Member of World War II . He started the war on June 22, 1941, was captured, fled. He fought in the partisan detachment named “Thirteen” under the command of the Hero of the Soviet Union S. V. Grishin . He was a scout, political instructor of horse intelligence, edited the partisan newspaper “Death to enemies!”. [3] In November 1944, he was seconded to Omsk , where he was a special correspondent for the Gudok newspaper [2] . At the same time, he took the literary pseudonym Maximov.
Participant in the First All-Union Seminar of Young Writers in Moscow in 1947 (seminar by Pavel Antokolsky ). Since this year he has always lived in Moscow.
The poetry of Mark Maximov is inherent in deep lyricism, an insight into the essence, the basis of the human soul and character. He remained a lyric poet even in his front-line verses. He worked a lot in epic genres: the author of a number of major poems, in particular The Last Supper, which tells about Leonardo da Vinci , The Ballad of Silence and others. Author of collections of poems: “Inheritance” ( 1946 ), “Peers” ( 1947 ), “Ten Years Later” ( 1956 ), “Soldier” (1959), “Blue Lights” (1965), “Unclaimed Love” (1967), “Constancy” (1971), “Lyrics” (1976), “Favorites” (1982) and others. The author of the documentary short story Soembo (1974), the collection of journalism, poetry and prose, Intrepid (1968). The author of the play “We Never Forget!” ( 1950 ), the screenplay of the films “ Personally Known ” (1958), “ Twenty-Six Baku Commissars ” (1971, co-authored), and the multi-part documentary epic “Your Orders, Komsomol” (1968). He is the author of translations of verses from Ukrainian , Armenian , Lithuanian and Georgian . Member of the Union of Writers of the USSR .
He was awarded the Order of the Patriotic War II degree (1985) [4] , two orders of the Badge of Honor and medals [2] .

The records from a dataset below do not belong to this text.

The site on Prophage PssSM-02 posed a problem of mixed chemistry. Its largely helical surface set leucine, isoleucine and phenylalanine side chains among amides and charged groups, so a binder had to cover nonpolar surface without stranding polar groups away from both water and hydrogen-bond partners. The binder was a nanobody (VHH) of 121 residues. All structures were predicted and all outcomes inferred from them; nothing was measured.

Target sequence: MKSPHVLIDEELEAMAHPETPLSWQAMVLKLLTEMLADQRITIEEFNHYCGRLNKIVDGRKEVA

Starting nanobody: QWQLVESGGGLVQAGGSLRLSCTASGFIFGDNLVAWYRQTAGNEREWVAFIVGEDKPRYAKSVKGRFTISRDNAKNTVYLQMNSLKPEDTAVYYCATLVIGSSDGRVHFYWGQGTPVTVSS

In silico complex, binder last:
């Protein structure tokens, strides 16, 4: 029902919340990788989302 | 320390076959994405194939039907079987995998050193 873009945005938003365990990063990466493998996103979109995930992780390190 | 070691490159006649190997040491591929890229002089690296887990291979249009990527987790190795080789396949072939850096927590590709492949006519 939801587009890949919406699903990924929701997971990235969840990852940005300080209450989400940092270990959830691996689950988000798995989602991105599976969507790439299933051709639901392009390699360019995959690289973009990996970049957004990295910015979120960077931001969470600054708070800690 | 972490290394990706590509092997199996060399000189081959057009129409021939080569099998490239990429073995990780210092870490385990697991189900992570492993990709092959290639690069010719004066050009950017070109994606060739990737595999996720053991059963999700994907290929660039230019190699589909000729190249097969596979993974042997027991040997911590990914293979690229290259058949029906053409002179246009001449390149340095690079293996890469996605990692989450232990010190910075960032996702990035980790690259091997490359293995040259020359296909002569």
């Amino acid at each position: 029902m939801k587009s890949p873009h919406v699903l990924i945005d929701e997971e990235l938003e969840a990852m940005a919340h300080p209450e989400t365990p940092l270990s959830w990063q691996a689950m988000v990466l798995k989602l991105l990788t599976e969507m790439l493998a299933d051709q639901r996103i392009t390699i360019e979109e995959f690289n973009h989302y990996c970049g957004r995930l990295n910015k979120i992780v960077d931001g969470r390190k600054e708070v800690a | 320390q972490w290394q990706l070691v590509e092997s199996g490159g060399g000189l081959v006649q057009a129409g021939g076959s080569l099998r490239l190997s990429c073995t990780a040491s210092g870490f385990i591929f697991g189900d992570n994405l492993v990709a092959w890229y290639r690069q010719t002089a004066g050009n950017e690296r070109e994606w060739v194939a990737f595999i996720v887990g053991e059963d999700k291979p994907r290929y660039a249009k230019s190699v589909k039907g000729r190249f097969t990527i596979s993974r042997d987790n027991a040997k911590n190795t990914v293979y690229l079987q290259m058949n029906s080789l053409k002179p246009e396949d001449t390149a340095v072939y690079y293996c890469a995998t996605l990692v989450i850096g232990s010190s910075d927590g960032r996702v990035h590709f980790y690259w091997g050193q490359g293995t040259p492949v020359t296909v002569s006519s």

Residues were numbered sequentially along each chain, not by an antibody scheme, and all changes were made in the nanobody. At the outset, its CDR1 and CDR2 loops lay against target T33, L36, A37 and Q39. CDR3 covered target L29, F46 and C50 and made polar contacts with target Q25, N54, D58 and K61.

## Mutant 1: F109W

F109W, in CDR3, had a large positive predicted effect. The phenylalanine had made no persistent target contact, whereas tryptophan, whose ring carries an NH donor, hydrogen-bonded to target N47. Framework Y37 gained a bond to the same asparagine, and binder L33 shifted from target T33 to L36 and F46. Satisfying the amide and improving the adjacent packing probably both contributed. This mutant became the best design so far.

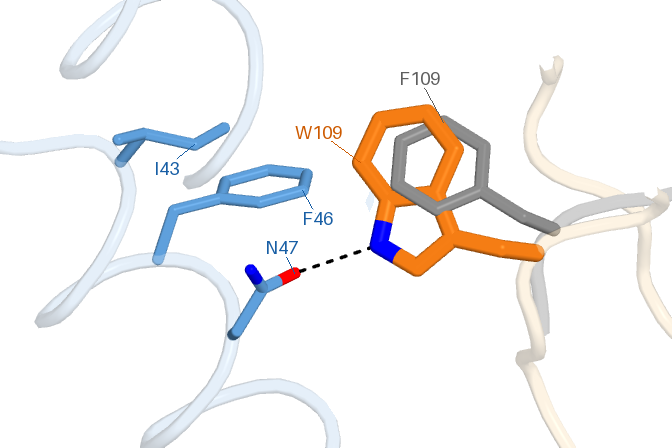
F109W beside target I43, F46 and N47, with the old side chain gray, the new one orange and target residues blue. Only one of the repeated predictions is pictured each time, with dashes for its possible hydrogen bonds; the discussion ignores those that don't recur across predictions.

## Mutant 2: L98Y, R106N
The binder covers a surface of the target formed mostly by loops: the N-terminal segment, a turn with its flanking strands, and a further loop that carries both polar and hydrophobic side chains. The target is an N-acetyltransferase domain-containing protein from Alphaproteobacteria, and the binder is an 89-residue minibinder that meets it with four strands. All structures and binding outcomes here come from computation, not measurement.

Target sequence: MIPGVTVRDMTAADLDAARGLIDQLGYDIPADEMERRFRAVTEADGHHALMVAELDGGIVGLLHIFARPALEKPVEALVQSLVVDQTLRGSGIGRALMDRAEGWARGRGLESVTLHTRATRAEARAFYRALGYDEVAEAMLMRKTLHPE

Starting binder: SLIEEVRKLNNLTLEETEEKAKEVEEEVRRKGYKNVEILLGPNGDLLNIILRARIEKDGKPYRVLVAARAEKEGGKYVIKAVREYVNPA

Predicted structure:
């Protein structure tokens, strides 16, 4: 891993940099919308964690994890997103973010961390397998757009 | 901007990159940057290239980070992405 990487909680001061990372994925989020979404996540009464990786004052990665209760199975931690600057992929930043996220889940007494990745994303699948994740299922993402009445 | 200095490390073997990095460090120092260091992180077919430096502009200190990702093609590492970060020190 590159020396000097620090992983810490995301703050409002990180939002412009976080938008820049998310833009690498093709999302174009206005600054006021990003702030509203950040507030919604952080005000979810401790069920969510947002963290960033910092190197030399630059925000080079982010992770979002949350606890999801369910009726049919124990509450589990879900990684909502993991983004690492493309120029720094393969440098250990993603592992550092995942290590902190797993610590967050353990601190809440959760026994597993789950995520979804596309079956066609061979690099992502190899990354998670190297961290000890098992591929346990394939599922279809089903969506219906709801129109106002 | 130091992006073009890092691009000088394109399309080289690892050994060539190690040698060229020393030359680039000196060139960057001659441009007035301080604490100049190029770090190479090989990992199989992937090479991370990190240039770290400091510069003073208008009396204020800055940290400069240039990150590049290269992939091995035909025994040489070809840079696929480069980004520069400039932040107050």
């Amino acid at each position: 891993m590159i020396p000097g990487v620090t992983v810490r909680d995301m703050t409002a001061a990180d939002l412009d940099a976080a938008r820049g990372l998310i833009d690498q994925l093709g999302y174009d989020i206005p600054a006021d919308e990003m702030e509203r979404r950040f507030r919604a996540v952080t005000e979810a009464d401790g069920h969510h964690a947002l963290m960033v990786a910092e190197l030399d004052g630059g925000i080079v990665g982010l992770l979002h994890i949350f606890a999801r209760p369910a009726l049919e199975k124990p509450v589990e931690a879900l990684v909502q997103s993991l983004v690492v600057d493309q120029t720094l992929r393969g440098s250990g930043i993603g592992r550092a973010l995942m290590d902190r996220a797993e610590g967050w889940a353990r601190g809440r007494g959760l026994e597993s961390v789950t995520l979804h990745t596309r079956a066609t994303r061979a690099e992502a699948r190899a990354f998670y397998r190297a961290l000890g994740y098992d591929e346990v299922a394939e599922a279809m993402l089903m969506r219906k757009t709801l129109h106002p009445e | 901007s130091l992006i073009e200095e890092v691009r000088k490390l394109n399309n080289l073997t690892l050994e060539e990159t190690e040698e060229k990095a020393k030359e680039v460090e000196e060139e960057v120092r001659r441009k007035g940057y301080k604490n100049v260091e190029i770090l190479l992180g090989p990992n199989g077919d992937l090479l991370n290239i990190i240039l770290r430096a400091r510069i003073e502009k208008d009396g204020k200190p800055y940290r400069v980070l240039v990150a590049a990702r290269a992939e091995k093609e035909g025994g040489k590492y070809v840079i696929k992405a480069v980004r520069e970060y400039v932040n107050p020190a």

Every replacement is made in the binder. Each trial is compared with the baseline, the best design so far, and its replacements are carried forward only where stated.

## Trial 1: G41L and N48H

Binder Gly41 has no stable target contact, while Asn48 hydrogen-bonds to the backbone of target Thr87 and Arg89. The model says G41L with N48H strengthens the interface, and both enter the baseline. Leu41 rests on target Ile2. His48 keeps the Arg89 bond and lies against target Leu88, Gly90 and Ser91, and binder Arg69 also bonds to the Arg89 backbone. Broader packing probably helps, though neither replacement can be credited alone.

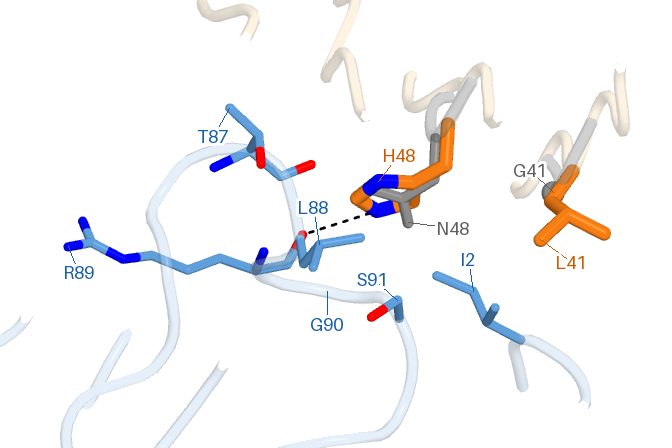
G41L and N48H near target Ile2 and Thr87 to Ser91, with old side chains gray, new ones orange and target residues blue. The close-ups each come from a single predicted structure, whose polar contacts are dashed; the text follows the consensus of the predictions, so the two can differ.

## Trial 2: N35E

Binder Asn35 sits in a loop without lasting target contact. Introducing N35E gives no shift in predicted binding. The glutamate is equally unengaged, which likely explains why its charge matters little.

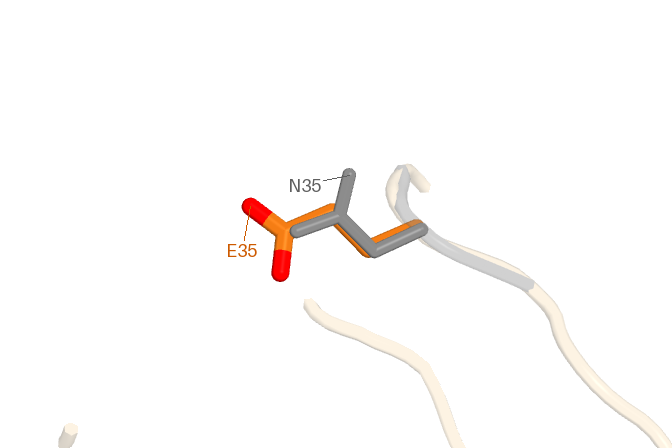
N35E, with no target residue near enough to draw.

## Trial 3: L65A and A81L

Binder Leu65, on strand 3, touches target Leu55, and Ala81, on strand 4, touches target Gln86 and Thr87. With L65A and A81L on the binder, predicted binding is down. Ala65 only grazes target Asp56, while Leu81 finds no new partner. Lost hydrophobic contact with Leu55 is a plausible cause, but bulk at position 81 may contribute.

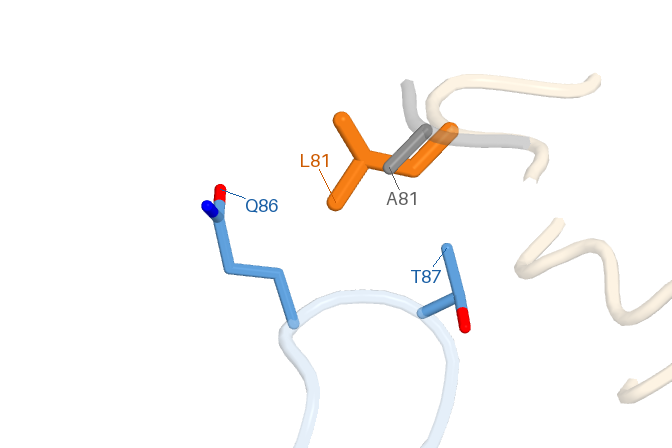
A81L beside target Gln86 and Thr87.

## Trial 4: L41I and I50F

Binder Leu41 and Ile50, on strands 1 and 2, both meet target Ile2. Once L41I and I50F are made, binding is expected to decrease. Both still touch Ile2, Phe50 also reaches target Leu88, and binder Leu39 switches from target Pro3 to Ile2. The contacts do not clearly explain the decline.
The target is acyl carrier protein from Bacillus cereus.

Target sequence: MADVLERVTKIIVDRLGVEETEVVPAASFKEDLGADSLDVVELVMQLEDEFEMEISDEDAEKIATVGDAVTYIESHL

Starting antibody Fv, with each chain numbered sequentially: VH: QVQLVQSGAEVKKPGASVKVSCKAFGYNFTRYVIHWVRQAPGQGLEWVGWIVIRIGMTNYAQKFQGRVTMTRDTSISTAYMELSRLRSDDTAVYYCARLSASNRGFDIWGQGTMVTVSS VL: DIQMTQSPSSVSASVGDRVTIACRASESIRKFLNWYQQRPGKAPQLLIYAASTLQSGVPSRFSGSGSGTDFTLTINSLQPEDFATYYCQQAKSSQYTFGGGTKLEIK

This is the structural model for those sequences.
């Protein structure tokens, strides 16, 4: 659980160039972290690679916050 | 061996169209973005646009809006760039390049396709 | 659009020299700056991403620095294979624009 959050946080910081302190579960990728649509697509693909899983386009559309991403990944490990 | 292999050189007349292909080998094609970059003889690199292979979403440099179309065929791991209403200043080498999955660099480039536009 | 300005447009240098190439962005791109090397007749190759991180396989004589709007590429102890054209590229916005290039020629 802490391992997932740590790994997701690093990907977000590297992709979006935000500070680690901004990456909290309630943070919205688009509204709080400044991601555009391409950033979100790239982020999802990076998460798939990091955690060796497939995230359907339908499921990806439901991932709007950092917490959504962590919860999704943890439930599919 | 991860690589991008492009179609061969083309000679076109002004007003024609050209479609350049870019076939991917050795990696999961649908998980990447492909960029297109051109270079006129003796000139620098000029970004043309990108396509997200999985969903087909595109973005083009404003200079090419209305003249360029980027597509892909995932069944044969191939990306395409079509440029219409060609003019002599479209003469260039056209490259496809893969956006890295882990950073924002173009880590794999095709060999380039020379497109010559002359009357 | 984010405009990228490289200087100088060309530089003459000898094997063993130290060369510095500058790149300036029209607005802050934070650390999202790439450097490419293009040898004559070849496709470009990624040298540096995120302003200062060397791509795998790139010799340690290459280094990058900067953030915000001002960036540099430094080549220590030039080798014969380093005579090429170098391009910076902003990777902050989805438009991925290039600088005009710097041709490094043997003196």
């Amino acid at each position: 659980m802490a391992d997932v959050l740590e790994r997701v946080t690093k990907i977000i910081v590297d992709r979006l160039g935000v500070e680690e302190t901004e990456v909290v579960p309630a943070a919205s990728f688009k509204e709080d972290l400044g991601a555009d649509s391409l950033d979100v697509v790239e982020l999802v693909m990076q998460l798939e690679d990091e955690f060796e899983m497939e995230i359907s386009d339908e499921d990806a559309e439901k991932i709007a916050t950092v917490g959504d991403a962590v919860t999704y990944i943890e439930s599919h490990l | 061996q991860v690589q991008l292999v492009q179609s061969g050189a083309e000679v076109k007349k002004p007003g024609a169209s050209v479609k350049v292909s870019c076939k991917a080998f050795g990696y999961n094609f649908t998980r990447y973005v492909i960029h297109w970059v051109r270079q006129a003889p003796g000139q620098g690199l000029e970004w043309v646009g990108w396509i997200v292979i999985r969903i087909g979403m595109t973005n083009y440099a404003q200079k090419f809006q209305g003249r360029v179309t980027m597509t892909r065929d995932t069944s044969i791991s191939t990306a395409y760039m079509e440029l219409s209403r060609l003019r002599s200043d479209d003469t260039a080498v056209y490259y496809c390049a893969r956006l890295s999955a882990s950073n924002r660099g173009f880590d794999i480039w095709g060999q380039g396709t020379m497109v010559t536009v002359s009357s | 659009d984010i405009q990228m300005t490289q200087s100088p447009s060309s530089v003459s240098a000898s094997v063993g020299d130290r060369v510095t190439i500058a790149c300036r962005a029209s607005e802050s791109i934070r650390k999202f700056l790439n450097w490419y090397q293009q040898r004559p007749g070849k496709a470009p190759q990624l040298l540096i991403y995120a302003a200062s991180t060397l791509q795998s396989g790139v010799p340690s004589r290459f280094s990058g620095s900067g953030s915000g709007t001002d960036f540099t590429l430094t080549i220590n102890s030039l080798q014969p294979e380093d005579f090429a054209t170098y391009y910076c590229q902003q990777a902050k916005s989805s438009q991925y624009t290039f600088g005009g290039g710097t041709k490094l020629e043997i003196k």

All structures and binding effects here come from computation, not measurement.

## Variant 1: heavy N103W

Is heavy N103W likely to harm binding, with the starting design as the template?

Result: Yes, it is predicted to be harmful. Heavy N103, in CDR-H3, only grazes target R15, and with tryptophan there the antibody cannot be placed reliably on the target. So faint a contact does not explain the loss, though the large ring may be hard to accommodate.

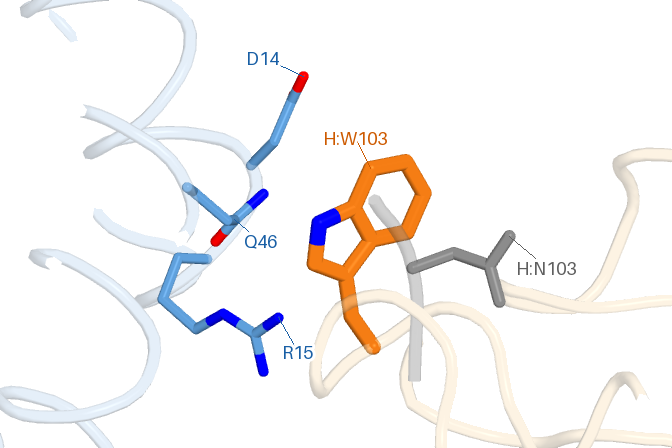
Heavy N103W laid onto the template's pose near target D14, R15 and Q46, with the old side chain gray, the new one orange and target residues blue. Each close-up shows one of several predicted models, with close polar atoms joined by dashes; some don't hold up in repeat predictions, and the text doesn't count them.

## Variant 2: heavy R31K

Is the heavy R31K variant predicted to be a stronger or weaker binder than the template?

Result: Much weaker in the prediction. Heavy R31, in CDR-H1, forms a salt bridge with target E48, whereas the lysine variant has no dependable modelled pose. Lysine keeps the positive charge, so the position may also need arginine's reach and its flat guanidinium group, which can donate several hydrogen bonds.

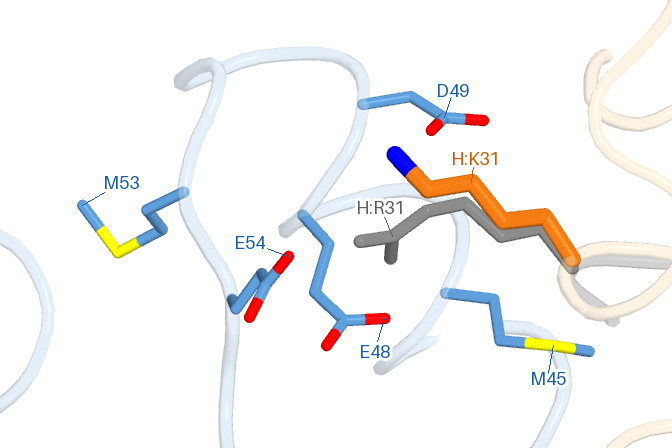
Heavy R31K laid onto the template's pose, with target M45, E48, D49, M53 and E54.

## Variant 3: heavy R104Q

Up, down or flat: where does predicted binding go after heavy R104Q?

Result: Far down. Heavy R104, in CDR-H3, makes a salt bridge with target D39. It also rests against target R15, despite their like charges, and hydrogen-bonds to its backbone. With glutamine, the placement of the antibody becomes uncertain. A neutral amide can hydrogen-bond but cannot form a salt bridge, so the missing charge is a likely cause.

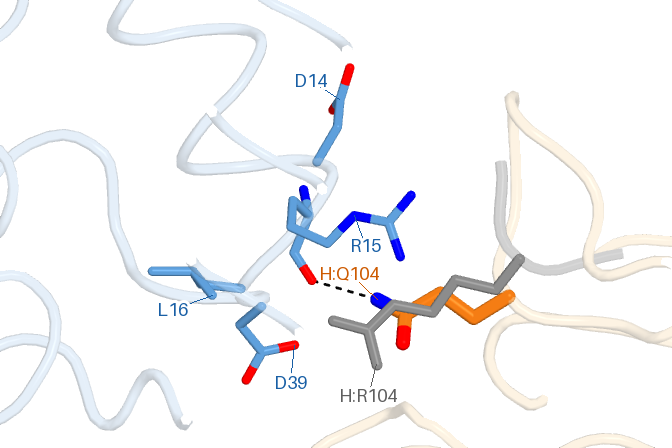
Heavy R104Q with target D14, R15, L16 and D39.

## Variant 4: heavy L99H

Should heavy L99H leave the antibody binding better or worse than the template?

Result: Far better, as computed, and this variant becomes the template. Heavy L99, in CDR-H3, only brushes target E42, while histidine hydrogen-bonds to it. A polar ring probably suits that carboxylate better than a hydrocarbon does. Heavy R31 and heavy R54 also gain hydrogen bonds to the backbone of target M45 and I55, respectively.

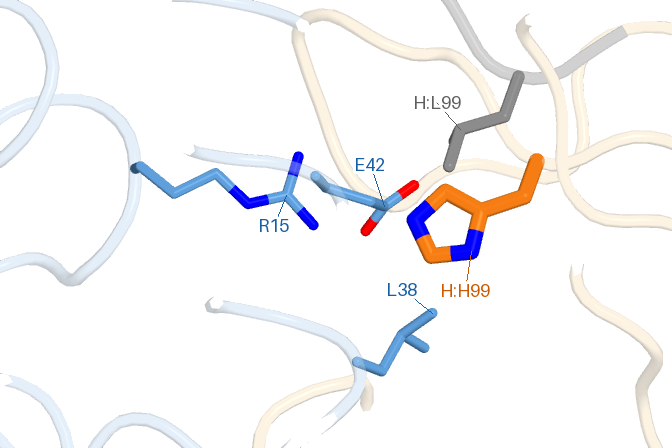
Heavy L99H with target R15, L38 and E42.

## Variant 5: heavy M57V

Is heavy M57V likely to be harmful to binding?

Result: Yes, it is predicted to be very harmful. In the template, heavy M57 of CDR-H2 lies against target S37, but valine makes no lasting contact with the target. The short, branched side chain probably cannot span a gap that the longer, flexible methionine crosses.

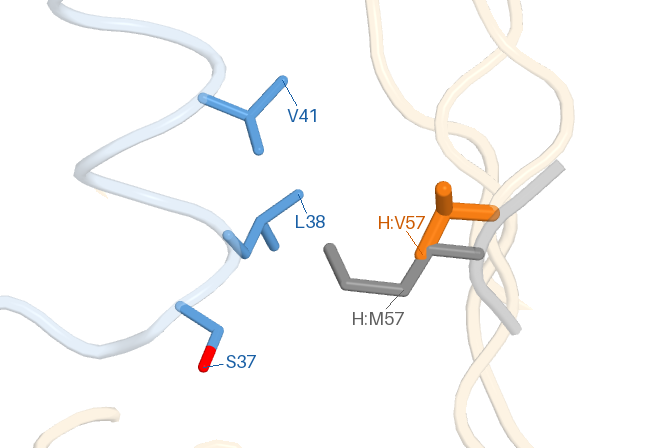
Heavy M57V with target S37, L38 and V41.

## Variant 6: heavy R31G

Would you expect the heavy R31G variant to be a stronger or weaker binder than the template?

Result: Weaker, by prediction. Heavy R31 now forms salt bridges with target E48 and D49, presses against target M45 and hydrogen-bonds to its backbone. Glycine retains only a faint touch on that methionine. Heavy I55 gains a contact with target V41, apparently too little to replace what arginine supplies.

He was buried at Kuntsevsky cemetery [5] .
Family
The first marriage broke up when he was at the front. Daughter - Marina (born 1941).
The second marriage was married to Antonina Nikolaevna Maximova, who worked at the Bureau of Fiction of the Union of Writers of the USSR (widow of songwriter Georgy Rublev ). Their son is writer and TV presenter Andrei Maksimov .
Notes
- ↑ Gita Yudovna Lipovich in the GA of the Russian Federation
- ↑ 1 2 3 Russian Soviet writers. Poets: Bibliographic Index. - M. , 1990. - T. 13. - S. 96.
- ↑ Andrei Maksimov: “My father taught me how to live!”
- ↑ Memory of the people
- ↑ Tomb of M.D. Maximov
Links
- A. Maksimov's program “Love of the Bygone Age” about Mark Maksimov. Audio recording is available.